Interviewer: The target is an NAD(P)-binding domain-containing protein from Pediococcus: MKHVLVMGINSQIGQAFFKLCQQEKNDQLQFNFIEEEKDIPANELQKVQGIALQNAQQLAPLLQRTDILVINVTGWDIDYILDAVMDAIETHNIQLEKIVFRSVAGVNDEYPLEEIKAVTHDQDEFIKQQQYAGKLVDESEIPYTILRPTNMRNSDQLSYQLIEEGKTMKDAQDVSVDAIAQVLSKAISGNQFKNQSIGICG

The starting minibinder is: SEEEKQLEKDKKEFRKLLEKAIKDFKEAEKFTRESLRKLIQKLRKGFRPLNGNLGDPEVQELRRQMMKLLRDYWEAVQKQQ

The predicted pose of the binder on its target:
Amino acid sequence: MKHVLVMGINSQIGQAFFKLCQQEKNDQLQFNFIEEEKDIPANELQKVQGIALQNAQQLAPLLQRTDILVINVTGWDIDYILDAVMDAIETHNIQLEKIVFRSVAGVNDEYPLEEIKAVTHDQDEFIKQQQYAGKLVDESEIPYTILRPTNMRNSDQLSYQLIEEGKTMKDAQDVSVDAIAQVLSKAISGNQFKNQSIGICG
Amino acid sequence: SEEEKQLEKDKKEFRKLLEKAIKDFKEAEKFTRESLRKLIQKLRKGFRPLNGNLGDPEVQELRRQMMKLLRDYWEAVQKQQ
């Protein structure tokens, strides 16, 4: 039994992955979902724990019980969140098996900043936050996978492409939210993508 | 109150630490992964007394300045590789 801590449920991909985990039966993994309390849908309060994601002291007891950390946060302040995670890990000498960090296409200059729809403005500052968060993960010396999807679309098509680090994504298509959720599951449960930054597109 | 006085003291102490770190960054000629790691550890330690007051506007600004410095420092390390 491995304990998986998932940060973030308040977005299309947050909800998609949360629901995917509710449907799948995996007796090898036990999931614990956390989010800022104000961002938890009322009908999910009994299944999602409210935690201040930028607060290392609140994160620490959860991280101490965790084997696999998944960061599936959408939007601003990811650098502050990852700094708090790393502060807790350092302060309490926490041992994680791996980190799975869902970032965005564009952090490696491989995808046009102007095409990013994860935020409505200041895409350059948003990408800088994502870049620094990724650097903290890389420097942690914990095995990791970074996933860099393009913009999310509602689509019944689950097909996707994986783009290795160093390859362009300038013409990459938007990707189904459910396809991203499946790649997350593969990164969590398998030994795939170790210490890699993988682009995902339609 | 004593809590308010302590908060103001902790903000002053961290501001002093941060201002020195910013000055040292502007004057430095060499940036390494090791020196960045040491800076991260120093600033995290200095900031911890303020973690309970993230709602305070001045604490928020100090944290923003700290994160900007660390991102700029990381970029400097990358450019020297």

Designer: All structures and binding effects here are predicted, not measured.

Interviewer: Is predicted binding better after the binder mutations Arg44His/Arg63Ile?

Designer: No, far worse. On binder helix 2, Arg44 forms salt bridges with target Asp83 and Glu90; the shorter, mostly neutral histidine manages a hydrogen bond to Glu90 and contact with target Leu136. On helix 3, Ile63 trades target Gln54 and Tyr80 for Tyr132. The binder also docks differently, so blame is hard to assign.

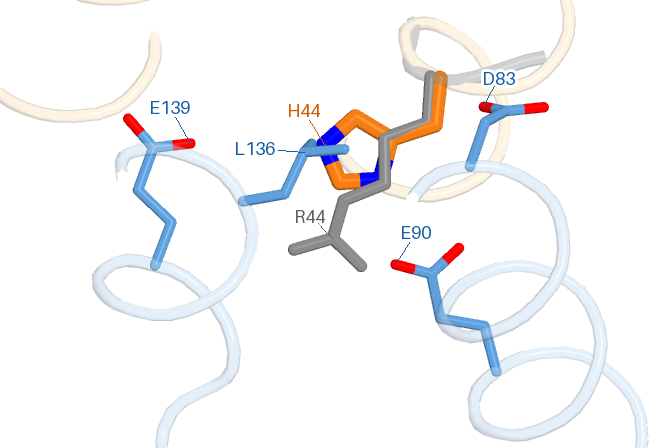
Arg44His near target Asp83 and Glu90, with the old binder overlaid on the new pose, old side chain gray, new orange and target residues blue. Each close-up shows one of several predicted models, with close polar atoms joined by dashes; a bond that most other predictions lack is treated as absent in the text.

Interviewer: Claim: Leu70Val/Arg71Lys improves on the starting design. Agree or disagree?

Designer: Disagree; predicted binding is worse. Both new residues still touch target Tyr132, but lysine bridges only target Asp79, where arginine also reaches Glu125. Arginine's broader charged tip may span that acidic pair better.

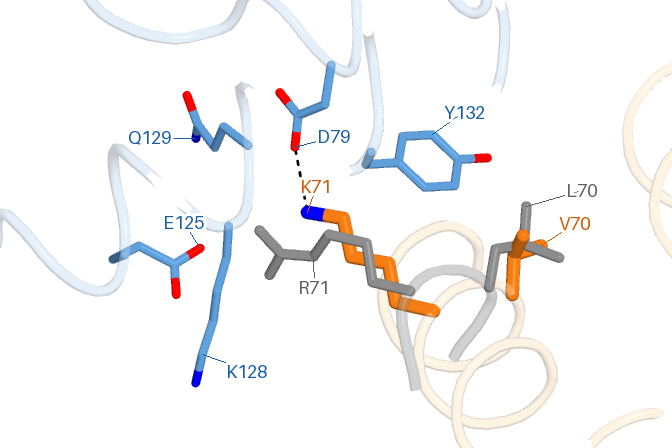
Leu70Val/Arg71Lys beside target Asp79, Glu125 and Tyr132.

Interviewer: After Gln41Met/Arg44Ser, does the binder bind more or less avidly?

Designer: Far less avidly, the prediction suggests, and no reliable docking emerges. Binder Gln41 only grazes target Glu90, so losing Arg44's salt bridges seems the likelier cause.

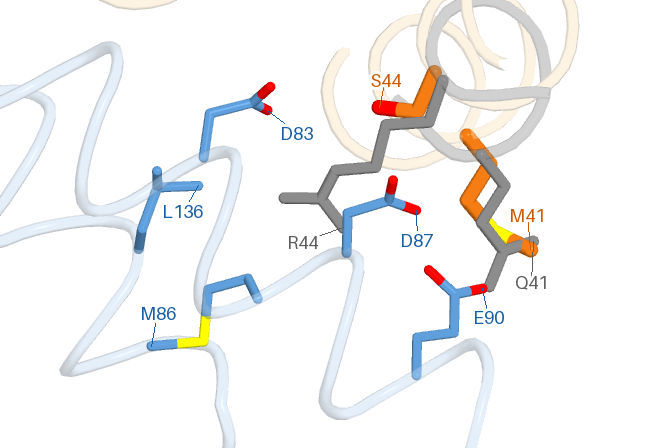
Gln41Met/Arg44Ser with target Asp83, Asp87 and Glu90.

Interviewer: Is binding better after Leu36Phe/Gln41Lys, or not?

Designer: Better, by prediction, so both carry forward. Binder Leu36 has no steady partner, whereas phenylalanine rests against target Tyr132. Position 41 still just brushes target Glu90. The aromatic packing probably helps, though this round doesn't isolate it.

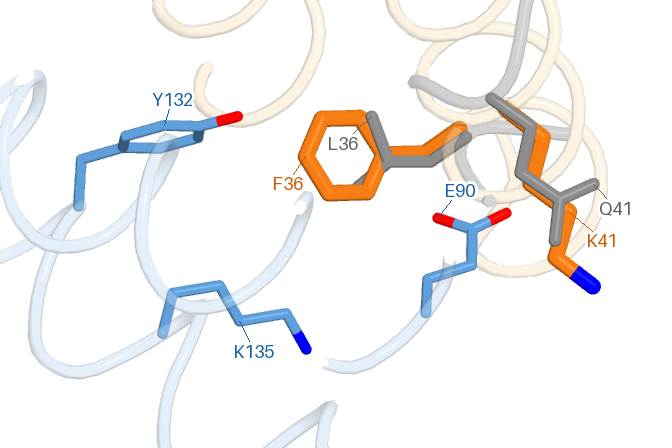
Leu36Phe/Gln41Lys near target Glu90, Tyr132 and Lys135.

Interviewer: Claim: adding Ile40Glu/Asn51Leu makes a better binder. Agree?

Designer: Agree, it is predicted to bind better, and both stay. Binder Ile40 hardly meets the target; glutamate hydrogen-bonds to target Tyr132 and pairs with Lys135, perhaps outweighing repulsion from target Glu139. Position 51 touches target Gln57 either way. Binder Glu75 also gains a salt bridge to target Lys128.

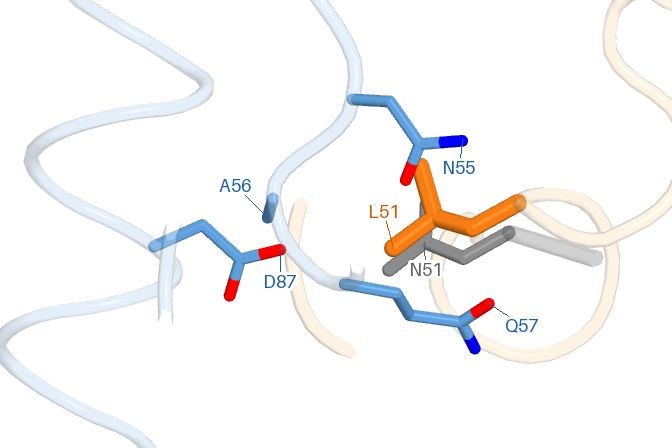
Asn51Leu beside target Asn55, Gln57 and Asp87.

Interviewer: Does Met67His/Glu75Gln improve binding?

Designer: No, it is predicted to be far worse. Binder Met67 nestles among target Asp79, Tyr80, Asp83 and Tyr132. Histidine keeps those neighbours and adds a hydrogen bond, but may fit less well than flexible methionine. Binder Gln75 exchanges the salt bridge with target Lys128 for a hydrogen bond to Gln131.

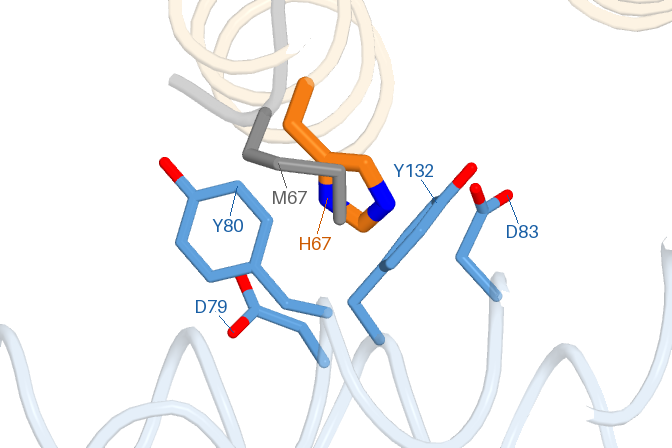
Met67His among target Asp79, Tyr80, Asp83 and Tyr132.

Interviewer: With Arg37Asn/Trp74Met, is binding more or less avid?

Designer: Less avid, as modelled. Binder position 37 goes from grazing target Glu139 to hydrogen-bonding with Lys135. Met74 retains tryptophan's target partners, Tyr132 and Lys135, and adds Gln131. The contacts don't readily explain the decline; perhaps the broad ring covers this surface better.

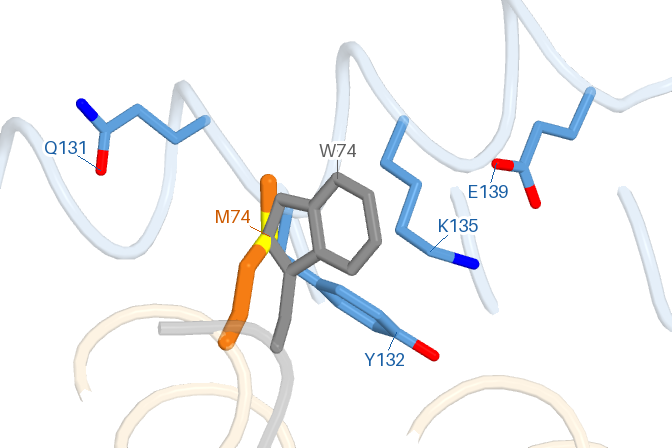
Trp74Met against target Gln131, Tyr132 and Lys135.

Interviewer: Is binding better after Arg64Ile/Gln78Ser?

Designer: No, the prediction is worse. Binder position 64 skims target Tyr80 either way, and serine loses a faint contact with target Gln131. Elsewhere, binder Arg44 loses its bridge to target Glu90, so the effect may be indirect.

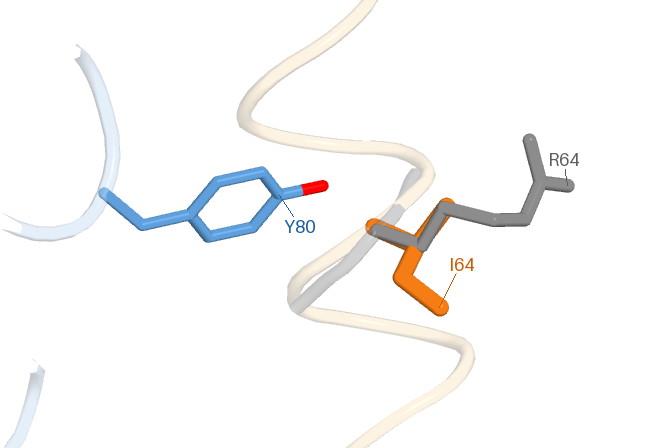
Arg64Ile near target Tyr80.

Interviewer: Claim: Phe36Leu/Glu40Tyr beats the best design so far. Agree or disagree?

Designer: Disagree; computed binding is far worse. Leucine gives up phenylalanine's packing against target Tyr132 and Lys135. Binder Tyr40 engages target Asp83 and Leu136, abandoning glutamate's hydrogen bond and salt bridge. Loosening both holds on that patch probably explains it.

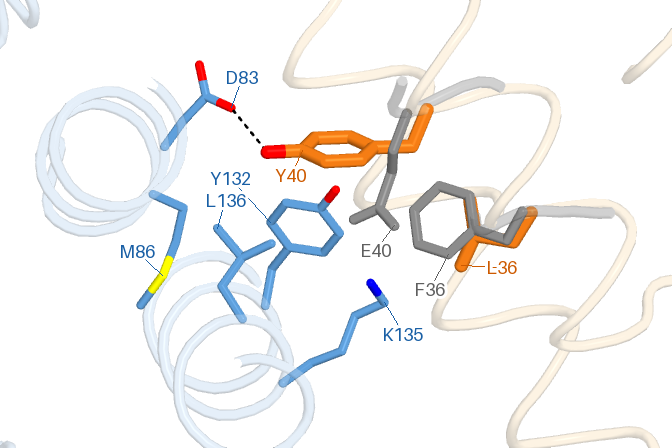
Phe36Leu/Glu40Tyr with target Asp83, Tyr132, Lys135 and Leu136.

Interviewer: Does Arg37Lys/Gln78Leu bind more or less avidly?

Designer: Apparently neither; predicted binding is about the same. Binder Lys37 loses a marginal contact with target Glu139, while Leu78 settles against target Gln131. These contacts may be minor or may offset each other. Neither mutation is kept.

## What to produce:
Copy only these lines from the records above, exactly: the one with "Designer: Better, by", the one with "Asn51Leu beside target", and those between. Skip the pictures.

## Output of the exercise:
Designer: Better, by prediction, so both carry forward. Binder Leu36 has no steady partner, whereas phenylalanine rests against target Tyr132. Position 41 still just brushes target Glu90. The aromatic packing probably helps, though this round doesn't isolate it.

Leu36Phe/Gln41Lys near target Glu90, Tyr132 and Lys135.

Interviewer: Claim: adding Ile40Glu/Asn51Leu makes a better binder. Agree?

Designer: Agree, it is predicted to bind better, and both stay. Binder Ile40 hardly meets the target; glutamate hydrogen-bonds to target Tyr132 and pairs with Lys135, perhaps outweighing repulsion from target Glu139. Position 51 touches target Gln57 either way. Binder Glu75 also gains a salt bridge to target Lys128.

Asn51Leu beside target Asn55, Gln57 and Asp87.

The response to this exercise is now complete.